Griqualand East Commando was a light infantry regiment of the South African Army. It formed part of the South African Army Infantry Formation as well as the South African Territorial Reserve.

==History==
===Origins===
====Rifle Association====
Griqualand East Commando can trace its origin to a Defence Rifle Association formed by a Captain Woods of the Cape Mounted Rifles around 1884. Its primary aim was for the farming community to be able to defend themselves against hostile tribes that stole their cattle.

===Operations===
====With the UDF====
By 1948, the Griqualand East Rifle Association was formed to manage local area defence.

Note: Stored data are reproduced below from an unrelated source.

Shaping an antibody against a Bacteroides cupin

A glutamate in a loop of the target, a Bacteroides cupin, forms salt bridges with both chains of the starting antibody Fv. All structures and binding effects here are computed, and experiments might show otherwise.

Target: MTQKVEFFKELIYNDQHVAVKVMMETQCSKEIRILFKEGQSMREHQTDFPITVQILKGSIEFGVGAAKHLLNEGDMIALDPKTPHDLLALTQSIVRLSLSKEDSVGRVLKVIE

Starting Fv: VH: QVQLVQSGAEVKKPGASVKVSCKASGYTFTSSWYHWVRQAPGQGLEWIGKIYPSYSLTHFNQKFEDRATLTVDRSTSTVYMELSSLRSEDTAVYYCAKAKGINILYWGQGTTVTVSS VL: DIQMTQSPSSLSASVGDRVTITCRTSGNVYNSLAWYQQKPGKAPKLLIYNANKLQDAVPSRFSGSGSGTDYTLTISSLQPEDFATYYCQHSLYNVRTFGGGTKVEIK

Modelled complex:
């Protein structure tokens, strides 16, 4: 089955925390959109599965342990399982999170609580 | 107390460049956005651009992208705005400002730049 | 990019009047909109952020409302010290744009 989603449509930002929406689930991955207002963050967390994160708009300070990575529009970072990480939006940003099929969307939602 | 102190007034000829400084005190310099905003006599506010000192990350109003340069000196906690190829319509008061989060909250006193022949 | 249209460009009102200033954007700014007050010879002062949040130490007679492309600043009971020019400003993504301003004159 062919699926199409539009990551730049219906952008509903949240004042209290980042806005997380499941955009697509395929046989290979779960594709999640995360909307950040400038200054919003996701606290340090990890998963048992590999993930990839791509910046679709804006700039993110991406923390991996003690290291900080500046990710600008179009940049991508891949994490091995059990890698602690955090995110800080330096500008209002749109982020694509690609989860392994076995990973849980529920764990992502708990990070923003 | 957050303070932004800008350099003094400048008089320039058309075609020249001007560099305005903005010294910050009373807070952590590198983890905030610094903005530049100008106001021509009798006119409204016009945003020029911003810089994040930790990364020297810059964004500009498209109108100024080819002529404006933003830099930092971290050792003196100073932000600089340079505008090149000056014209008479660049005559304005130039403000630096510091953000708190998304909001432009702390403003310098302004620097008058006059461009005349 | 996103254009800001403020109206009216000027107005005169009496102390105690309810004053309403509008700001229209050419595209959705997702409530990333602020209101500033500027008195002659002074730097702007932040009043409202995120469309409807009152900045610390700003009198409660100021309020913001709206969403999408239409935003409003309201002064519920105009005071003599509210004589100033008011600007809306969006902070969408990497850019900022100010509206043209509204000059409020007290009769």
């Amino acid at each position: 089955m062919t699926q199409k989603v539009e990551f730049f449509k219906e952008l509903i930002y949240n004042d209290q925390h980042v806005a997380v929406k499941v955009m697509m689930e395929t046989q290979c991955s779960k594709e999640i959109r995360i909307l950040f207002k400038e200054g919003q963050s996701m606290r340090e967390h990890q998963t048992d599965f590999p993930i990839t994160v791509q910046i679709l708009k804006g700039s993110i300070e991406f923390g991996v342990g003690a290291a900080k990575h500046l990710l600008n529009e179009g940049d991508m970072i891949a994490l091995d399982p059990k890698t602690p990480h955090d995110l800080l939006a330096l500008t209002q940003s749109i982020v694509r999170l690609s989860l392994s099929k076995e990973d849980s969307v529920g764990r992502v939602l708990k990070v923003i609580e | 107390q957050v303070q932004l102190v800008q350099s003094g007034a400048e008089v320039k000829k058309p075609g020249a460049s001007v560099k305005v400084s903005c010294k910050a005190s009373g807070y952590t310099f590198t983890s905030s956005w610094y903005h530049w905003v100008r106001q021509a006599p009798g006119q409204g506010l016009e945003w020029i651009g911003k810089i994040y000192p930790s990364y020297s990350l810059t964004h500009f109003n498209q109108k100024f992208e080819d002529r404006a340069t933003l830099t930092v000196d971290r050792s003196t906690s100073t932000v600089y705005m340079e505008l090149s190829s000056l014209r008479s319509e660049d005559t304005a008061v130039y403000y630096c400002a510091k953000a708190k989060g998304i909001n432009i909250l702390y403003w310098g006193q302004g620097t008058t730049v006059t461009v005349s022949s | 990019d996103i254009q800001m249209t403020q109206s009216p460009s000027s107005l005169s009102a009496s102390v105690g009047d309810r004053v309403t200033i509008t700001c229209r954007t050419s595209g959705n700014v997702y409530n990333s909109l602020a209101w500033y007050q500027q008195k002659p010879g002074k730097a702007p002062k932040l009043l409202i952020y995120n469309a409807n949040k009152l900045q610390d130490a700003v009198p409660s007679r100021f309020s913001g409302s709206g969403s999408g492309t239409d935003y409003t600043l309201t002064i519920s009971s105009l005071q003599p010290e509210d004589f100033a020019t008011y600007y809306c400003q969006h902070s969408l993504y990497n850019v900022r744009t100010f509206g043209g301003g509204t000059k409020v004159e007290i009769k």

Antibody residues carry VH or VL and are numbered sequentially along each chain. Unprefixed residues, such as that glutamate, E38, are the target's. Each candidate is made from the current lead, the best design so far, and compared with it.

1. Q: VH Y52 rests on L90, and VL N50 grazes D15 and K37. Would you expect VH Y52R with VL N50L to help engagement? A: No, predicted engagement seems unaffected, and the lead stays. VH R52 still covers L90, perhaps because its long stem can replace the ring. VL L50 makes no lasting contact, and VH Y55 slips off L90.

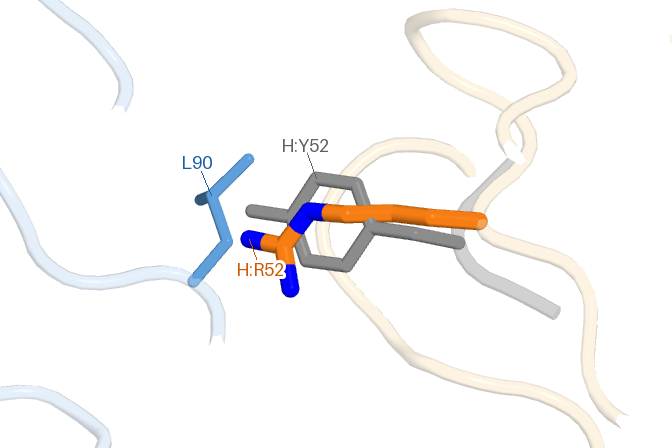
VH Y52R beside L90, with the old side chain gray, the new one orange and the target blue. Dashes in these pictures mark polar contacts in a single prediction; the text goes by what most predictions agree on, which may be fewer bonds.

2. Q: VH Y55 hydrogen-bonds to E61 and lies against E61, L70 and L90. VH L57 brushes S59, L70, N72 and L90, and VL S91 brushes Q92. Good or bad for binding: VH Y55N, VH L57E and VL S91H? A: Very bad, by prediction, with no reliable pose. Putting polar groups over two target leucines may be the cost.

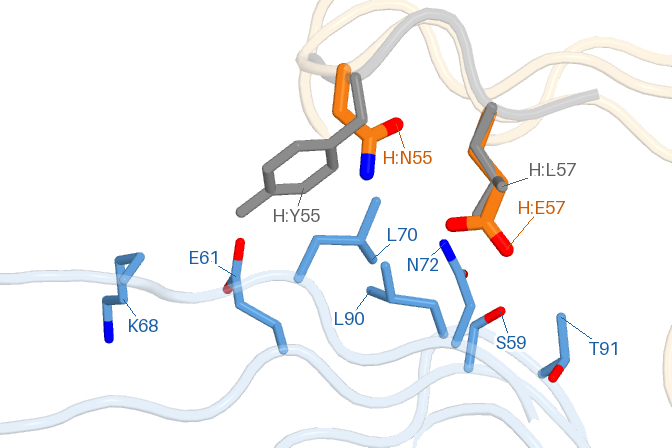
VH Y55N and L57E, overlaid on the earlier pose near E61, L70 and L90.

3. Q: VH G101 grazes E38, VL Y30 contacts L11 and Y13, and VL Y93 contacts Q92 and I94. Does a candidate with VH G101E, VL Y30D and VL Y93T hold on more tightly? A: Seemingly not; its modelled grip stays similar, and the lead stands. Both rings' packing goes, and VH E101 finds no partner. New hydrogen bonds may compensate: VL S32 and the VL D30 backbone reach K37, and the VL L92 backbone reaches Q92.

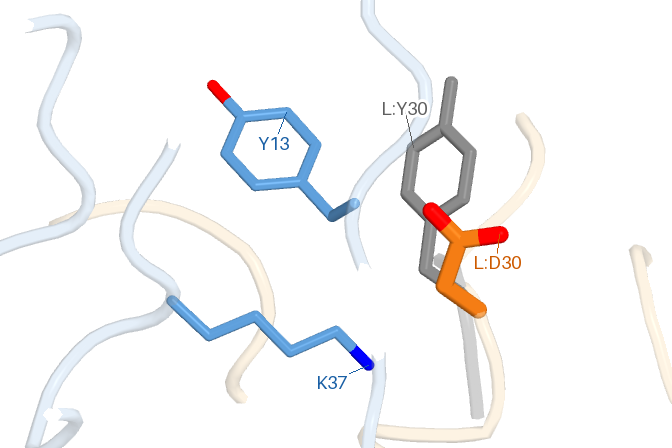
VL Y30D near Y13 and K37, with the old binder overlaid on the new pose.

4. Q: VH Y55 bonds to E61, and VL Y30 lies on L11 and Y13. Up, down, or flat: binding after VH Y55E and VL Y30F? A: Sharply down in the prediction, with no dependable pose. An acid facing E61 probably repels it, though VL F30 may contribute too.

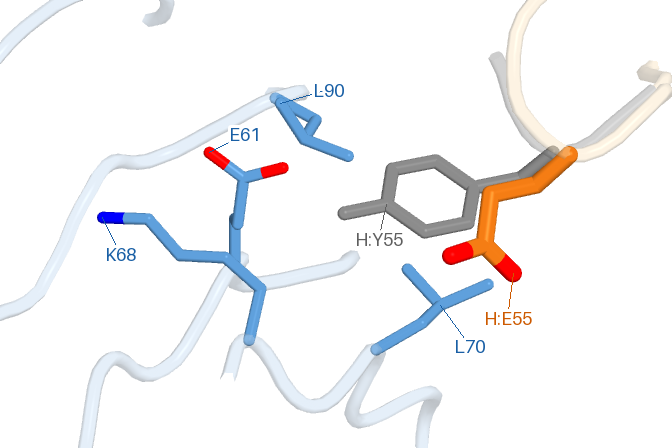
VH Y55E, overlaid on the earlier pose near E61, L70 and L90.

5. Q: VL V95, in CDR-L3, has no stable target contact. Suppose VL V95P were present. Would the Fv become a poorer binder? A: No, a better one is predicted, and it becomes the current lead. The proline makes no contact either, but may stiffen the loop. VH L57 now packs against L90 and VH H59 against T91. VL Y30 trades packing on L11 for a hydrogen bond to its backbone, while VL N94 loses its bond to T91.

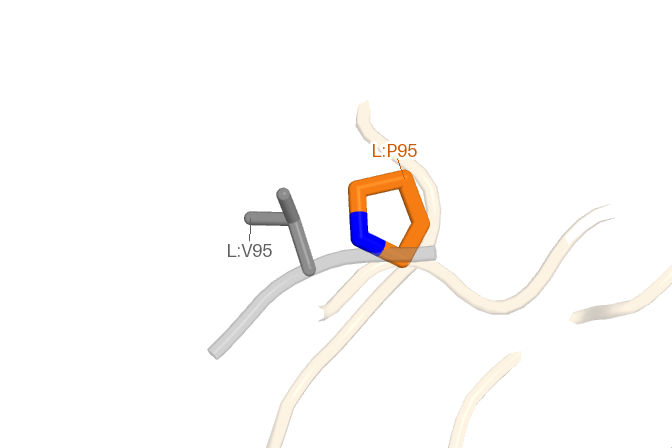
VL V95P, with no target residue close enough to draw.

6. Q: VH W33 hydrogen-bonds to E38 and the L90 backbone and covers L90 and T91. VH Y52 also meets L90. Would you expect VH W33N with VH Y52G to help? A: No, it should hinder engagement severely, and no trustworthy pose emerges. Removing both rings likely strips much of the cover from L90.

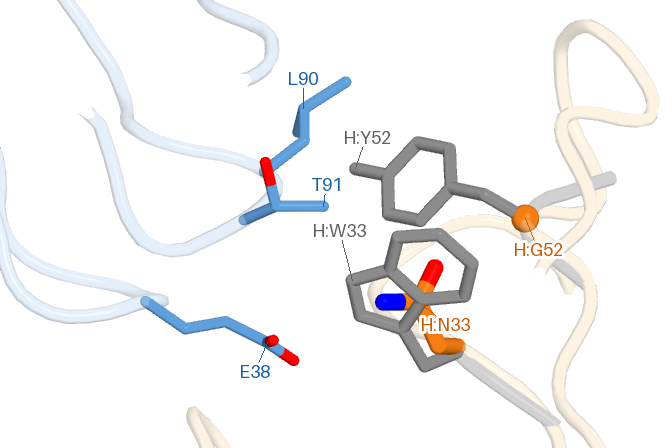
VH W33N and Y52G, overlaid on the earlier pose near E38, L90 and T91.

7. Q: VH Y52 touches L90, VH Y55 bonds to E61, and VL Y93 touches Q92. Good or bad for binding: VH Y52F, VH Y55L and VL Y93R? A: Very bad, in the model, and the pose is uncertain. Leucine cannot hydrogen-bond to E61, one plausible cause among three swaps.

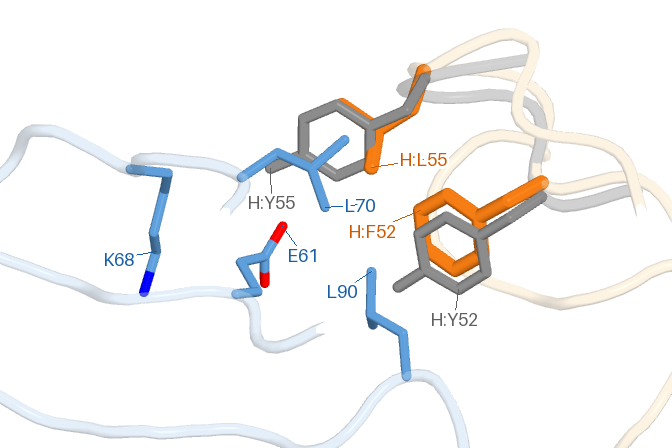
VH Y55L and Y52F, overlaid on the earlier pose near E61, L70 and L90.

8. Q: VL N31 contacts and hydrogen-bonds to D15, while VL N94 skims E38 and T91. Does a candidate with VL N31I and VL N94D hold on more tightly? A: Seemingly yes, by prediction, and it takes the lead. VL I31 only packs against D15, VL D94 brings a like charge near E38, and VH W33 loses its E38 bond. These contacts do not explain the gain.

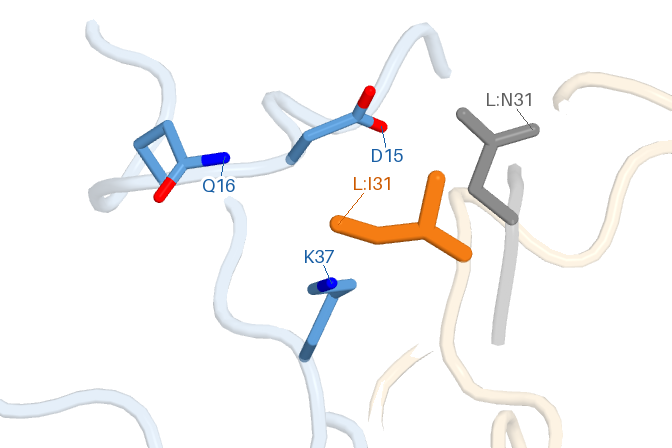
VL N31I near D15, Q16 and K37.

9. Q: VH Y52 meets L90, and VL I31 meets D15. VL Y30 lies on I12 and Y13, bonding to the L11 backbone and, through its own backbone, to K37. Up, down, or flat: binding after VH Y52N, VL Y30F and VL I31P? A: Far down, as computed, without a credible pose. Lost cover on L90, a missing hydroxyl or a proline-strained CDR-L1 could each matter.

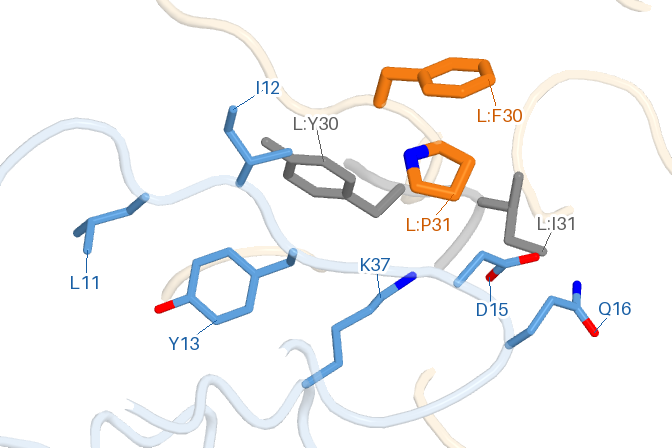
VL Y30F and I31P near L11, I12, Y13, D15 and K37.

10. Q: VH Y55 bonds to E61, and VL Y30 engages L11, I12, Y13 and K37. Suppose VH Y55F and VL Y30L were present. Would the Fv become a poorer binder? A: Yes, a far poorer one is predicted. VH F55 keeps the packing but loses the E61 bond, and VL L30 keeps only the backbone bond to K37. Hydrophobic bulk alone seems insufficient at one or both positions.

In 1953, Mount Currie Rifle Association in Kokstad amalgamated with the Grqiualand East Rifle Association which saw the formation of the Commando in Kokstad.

====With the SADF====
By 1984 however the commando moved to Cedarville as a disused school had become available for accommodation.

=====Area of responsibility=====
Griqualand East Commando was responsible for the magisterial district of Mount Currie.

=====Higher headquarters=====
The commando was under the command of Natal Command from 1930 to 1950 but then placed under Eastern Province Command, this situation reverted again in 1960 due to the establishment of the Transkei.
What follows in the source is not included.